» **Instructions to follow**: Among the entries below, find the lines with "laid" and copy them.

» **Input data**:
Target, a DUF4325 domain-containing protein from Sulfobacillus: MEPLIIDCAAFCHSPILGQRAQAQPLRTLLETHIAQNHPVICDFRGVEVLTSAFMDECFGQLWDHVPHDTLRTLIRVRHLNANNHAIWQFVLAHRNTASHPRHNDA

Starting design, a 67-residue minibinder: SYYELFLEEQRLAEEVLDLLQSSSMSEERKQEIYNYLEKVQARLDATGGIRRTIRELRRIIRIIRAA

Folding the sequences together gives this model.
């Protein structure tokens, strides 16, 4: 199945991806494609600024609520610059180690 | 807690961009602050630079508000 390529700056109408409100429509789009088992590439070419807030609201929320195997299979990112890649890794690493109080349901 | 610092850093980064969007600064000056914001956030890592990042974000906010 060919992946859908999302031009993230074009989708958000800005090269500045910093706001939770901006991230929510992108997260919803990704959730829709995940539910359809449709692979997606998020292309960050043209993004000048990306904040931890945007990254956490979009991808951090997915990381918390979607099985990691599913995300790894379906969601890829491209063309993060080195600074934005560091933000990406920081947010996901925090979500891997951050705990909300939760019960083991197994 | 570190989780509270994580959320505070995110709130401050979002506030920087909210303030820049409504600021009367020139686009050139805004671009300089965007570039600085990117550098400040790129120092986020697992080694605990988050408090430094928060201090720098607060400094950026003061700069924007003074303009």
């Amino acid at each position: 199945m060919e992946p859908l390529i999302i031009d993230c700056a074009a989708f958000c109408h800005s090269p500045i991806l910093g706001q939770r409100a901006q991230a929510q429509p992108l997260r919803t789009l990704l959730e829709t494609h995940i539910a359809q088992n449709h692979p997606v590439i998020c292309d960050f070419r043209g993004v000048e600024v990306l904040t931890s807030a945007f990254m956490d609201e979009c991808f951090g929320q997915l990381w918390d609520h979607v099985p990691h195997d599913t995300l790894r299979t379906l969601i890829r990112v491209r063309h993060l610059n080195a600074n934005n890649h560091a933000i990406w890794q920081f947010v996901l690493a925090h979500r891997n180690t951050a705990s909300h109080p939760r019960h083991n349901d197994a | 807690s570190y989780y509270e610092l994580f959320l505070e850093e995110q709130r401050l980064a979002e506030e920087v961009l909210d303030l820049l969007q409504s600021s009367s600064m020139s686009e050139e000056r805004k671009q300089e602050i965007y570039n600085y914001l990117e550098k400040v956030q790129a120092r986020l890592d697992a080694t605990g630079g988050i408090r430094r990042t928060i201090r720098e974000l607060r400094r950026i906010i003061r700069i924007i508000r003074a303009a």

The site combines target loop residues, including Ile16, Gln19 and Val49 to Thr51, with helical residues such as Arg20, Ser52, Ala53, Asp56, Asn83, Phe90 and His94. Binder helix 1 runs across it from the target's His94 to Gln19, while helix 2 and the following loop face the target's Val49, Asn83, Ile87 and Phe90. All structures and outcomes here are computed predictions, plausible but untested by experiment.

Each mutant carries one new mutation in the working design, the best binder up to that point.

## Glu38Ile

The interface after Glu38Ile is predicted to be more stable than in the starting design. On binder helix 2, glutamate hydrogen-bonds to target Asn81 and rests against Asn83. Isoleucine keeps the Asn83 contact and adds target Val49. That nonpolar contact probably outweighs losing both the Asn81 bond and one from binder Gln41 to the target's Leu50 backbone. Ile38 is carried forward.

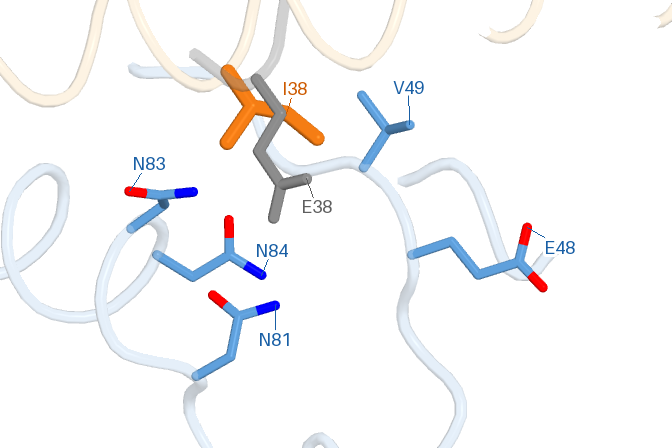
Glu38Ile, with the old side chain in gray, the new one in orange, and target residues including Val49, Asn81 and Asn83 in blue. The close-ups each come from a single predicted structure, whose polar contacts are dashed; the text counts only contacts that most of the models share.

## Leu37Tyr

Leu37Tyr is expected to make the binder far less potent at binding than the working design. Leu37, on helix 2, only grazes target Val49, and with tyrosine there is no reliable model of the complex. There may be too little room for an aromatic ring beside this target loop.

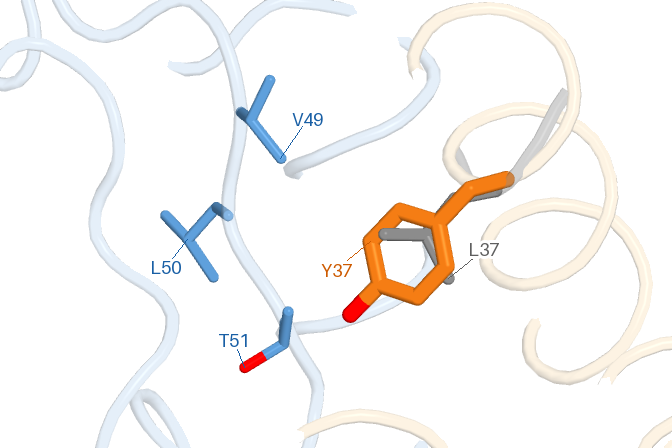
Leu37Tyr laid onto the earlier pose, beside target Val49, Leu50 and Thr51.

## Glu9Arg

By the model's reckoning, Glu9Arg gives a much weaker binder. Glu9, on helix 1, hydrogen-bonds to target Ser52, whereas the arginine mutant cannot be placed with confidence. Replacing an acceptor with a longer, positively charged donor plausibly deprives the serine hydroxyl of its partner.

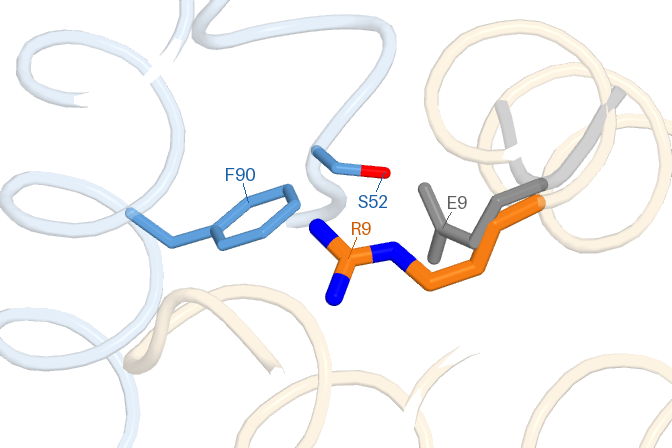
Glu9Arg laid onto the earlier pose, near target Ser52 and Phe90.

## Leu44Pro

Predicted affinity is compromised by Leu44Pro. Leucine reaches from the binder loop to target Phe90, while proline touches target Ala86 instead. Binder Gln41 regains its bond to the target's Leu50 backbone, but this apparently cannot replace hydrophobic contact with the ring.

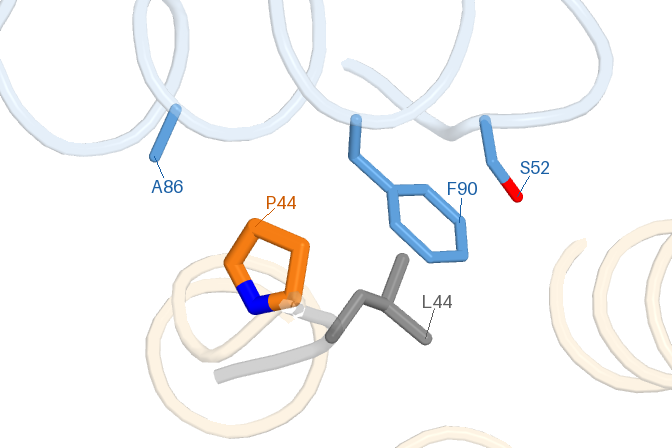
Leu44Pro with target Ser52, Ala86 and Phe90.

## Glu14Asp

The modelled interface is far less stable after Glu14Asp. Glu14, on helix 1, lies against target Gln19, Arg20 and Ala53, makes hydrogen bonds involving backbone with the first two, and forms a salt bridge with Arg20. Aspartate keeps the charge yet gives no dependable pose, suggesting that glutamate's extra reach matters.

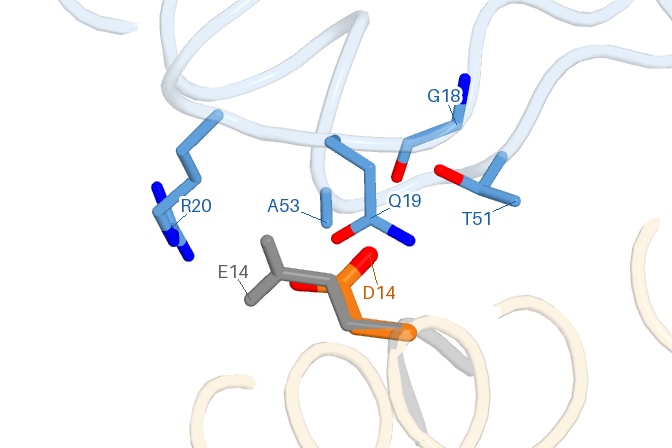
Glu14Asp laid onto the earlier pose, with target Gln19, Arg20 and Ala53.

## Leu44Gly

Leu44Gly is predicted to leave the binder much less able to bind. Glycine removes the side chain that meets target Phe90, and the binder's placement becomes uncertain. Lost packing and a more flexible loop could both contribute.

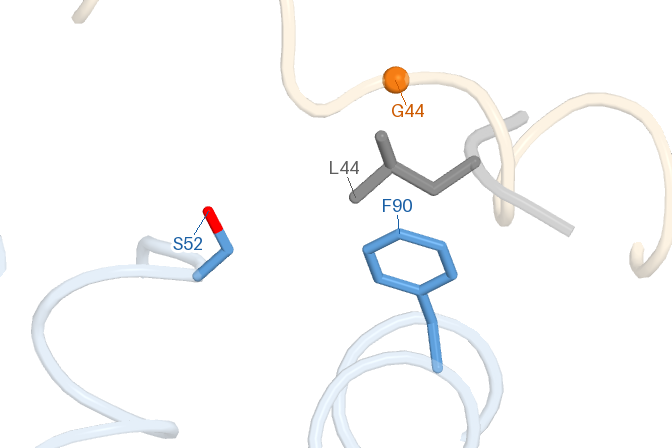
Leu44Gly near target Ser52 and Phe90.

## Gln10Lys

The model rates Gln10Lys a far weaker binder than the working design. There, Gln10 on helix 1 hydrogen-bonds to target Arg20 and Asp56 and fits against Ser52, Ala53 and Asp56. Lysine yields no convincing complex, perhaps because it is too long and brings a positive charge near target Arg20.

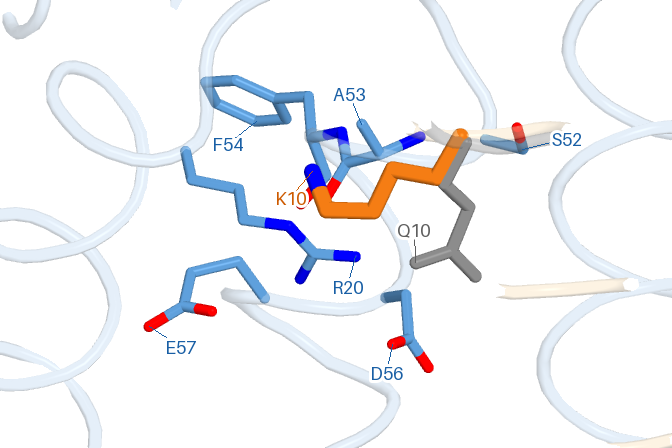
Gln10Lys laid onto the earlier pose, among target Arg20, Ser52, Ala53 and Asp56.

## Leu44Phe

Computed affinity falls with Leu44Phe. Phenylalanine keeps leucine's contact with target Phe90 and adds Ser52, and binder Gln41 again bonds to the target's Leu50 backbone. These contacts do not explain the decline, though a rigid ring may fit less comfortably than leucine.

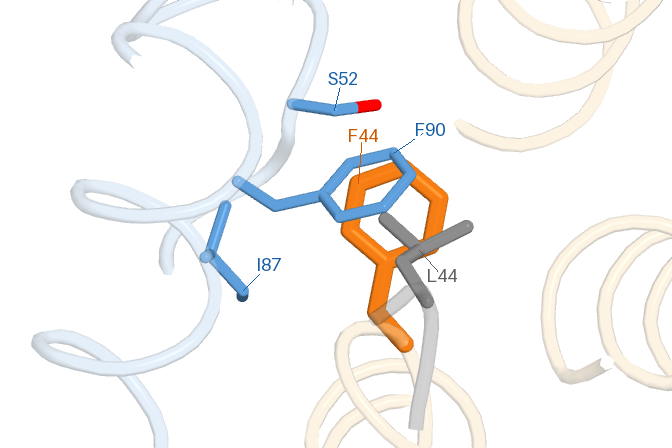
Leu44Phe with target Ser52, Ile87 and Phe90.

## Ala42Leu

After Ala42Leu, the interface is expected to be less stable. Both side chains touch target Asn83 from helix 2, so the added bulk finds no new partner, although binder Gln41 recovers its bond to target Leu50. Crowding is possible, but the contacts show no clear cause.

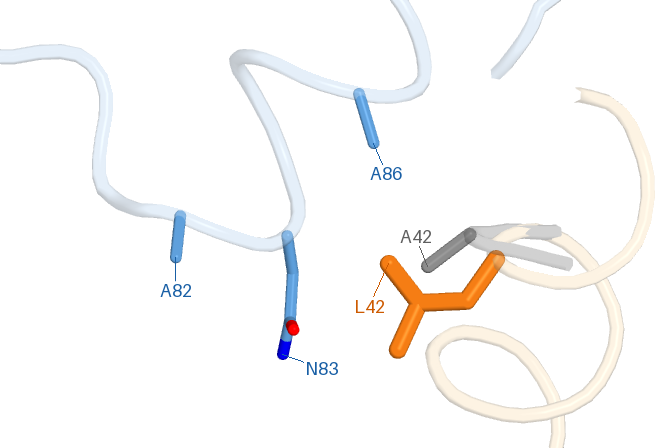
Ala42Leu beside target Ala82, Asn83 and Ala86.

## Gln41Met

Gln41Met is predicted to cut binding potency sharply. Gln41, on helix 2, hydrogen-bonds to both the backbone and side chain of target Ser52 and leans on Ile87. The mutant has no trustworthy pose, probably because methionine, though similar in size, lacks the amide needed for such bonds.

» **Answer to this problem**:
Leu37Tyr laid onto the earlier pose, beside target Val49, Leu50 and Thr51.
Glu9Arg laid onto the earlier pose, near target Ser52 and Phe90.
Glu14Asp laid onto the earlier pose, with target Gln19, Arg20 and Ala53.
Gln10Lys laid onto the earlier pose, among target Arg20, Ser52, Ala53 and Asp56.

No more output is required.